## Instructions for the task
Set down exactly the lines in the records below that run from the line with "Starting binder, 85" to the line with "Structure prediction before", inclusive, and nothing more.

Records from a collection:
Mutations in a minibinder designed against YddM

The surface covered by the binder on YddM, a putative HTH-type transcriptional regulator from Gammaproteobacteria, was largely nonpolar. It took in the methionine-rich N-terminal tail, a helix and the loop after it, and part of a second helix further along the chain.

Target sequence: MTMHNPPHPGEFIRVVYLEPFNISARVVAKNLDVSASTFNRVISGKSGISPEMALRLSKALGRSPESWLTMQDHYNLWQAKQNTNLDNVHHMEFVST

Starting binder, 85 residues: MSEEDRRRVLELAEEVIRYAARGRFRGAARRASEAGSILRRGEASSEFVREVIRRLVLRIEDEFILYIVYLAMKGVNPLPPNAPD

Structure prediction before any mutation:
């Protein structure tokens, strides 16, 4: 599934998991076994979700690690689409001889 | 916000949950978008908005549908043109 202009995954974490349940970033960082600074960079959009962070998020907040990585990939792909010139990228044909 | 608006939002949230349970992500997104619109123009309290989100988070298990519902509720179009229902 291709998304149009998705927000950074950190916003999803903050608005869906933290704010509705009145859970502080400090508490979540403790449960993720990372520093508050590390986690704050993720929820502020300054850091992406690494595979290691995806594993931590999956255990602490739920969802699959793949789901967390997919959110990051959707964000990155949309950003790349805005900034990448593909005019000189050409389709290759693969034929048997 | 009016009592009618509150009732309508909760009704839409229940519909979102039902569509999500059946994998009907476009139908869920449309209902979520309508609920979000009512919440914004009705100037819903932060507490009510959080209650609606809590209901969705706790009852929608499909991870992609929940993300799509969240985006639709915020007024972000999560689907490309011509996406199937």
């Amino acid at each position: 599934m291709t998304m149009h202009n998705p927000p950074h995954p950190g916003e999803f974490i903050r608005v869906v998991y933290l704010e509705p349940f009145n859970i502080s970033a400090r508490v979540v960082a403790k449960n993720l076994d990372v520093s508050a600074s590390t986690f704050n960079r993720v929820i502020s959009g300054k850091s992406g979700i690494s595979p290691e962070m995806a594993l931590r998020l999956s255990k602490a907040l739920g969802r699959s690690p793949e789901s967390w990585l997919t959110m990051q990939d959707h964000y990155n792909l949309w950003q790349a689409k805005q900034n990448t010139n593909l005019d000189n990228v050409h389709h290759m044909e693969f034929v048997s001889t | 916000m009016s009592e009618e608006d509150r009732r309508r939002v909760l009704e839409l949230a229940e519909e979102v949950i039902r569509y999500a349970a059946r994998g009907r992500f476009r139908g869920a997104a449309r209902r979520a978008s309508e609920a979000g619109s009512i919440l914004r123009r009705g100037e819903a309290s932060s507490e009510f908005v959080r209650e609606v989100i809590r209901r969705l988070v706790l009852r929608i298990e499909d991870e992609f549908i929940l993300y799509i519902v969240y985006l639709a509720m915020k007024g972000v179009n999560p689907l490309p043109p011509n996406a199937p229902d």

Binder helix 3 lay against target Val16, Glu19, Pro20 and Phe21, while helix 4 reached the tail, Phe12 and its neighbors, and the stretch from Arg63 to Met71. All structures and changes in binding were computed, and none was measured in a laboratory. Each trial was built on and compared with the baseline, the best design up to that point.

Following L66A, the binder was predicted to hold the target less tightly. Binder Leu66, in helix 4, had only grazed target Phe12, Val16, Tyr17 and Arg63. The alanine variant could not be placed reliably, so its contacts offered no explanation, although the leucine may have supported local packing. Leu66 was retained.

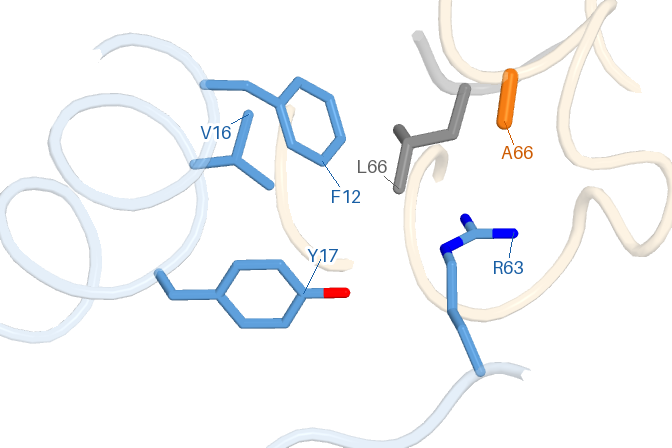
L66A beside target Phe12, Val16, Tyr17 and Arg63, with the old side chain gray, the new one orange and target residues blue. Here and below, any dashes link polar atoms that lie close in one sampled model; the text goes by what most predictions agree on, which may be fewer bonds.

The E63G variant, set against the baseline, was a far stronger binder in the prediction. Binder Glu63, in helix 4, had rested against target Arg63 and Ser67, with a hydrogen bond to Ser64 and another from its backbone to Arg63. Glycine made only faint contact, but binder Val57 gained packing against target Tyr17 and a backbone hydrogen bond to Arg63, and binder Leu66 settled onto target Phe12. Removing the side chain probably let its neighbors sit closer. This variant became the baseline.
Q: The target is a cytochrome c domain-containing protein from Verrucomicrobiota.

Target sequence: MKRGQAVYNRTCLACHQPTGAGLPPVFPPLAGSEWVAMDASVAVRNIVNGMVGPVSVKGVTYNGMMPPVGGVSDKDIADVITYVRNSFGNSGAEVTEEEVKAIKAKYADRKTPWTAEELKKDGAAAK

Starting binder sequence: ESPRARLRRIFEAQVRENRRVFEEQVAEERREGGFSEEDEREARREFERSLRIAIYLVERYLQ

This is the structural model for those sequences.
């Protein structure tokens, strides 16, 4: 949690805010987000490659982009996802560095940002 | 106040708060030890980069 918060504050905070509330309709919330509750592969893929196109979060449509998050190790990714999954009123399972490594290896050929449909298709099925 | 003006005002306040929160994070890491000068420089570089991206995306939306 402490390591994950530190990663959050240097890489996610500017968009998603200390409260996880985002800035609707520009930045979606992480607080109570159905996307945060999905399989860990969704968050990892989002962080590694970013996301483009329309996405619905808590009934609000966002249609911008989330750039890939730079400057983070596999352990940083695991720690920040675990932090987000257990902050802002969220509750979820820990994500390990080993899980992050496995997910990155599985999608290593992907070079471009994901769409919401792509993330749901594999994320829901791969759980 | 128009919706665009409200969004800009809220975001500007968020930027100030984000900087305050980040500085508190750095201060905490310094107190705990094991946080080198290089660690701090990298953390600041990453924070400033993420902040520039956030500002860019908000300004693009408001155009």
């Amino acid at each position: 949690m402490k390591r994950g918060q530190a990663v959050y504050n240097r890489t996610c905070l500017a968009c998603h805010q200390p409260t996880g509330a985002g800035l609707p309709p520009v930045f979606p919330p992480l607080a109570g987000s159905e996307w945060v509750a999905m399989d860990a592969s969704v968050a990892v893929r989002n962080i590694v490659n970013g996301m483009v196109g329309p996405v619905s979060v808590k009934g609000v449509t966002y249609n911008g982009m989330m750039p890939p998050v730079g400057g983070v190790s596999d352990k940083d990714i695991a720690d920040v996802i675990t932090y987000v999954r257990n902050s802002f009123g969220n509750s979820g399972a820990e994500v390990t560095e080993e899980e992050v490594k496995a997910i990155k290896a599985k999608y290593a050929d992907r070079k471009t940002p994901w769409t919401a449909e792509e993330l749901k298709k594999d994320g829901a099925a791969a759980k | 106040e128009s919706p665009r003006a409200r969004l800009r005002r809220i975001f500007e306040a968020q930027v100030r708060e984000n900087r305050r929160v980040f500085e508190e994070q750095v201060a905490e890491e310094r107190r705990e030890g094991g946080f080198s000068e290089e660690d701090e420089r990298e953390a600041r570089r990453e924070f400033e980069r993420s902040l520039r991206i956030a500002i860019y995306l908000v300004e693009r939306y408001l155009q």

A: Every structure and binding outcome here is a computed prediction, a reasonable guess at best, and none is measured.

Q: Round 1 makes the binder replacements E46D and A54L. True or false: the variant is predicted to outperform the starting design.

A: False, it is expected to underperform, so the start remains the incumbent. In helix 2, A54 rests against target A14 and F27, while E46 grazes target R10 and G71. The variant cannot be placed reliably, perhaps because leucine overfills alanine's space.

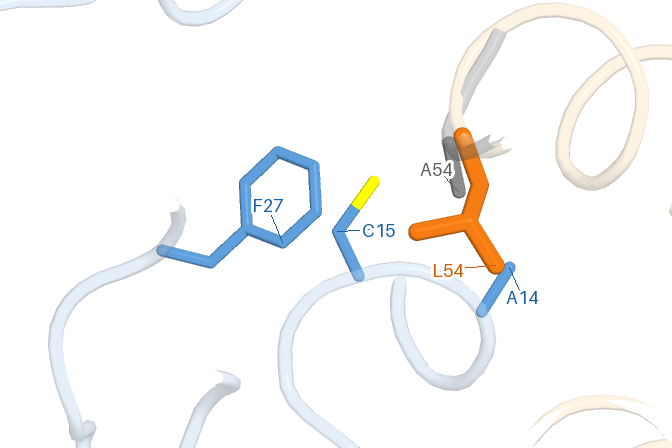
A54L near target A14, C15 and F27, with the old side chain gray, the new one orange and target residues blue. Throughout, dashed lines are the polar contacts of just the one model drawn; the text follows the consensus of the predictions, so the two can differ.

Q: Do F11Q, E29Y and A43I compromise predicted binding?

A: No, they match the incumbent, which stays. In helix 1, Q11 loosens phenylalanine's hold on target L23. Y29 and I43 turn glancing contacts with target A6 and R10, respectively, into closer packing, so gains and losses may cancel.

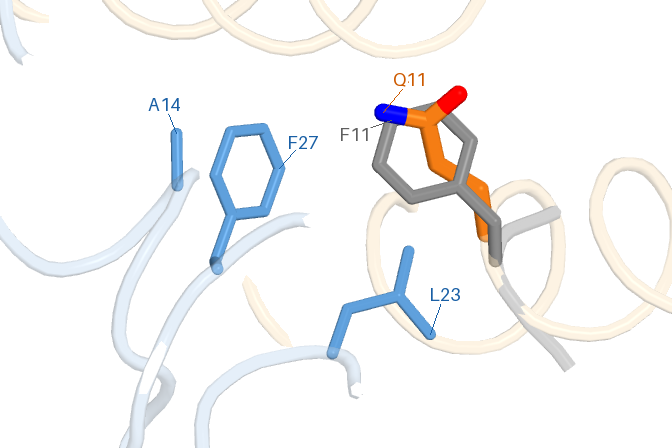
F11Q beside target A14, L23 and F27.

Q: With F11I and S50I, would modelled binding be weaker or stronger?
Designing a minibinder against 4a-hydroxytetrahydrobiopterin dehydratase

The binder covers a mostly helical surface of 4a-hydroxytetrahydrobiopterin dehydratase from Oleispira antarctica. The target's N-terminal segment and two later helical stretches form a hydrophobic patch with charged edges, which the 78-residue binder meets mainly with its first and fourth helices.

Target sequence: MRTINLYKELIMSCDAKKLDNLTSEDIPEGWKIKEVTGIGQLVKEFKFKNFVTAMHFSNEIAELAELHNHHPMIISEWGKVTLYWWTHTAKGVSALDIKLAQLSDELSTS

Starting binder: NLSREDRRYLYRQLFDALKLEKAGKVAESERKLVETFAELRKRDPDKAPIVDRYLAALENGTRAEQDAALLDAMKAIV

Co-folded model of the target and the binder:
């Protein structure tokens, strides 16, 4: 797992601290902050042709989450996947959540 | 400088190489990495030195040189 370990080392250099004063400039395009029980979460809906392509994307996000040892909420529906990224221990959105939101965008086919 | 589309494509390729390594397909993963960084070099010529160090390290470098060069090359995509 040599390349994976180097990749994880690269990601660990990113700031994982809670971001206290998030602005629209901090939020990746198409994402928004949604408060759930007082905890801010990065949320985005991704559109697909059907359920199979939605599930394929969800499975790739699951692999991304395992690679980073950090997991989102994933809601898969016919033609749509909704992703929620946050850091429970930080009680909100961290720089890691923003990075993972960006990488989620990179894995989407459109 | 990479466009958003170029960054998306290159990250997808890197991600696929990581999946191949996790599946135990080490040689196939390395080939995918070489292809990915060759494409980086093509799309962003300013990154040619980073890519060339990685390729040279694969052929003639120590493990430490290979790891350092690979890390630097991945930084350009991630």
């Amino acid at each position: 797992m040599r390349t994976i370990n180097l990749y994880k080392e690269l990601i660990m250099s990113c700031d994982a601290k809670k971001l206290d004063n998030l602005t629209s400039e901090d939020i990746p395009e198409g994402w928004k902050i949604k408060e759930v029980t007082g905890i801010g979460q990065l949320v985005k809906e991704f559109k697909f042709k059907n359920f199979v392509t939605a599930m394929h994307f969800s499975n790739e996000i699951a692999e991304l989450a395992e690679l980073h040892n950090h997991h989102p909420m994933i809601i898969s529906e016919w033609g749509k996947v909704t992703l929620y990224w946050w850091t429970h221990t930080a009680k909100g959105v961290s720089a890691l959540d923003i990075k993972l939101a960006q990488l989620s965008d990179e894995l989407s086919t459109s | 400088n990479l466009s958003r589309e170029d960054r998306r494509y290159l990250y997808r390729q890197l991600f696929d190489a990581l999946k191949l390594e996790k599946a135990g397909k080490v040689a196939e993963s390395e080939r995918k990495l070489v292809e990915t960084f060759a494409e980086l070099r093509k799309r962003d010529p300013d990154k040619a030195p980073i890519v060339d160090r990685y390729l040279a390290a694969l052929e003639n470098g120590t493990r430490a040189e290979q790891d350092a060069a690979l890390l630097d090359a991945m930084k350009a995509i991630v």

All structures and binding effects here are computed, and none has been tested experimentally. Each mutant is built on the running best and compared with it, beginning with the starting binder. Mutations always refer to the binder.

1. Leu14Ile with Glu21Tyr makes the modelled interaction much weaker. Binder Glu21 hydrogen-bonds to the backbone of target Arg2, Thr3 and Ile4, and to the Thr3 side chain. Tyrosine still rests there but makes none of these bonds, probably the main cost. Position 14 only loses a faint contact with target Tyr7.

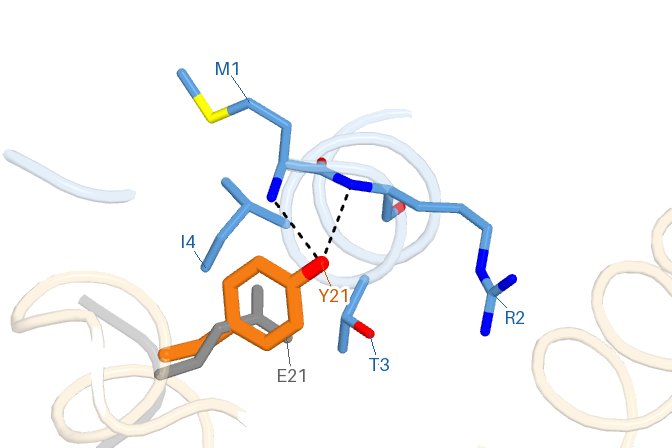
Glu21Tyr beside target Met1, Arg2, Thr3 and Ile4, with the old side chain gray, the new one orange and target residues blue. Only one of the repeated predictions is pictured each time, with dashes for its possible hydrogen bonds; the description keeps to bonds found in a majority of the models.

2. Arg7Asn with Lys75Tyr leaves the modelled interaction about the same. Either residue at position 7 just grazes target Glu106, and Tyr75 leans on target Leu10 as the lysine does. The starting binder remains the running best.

## Answer box
Starting binder, 85 residues: MSEEDRRRVLELAEEVIRYAARGRFRGAARRASEAGSILRRGEASSEFVREVIRRLVLRIEDEFILYIVYLAMKGVNPLPPNAPD

Structure prediction before any mutation:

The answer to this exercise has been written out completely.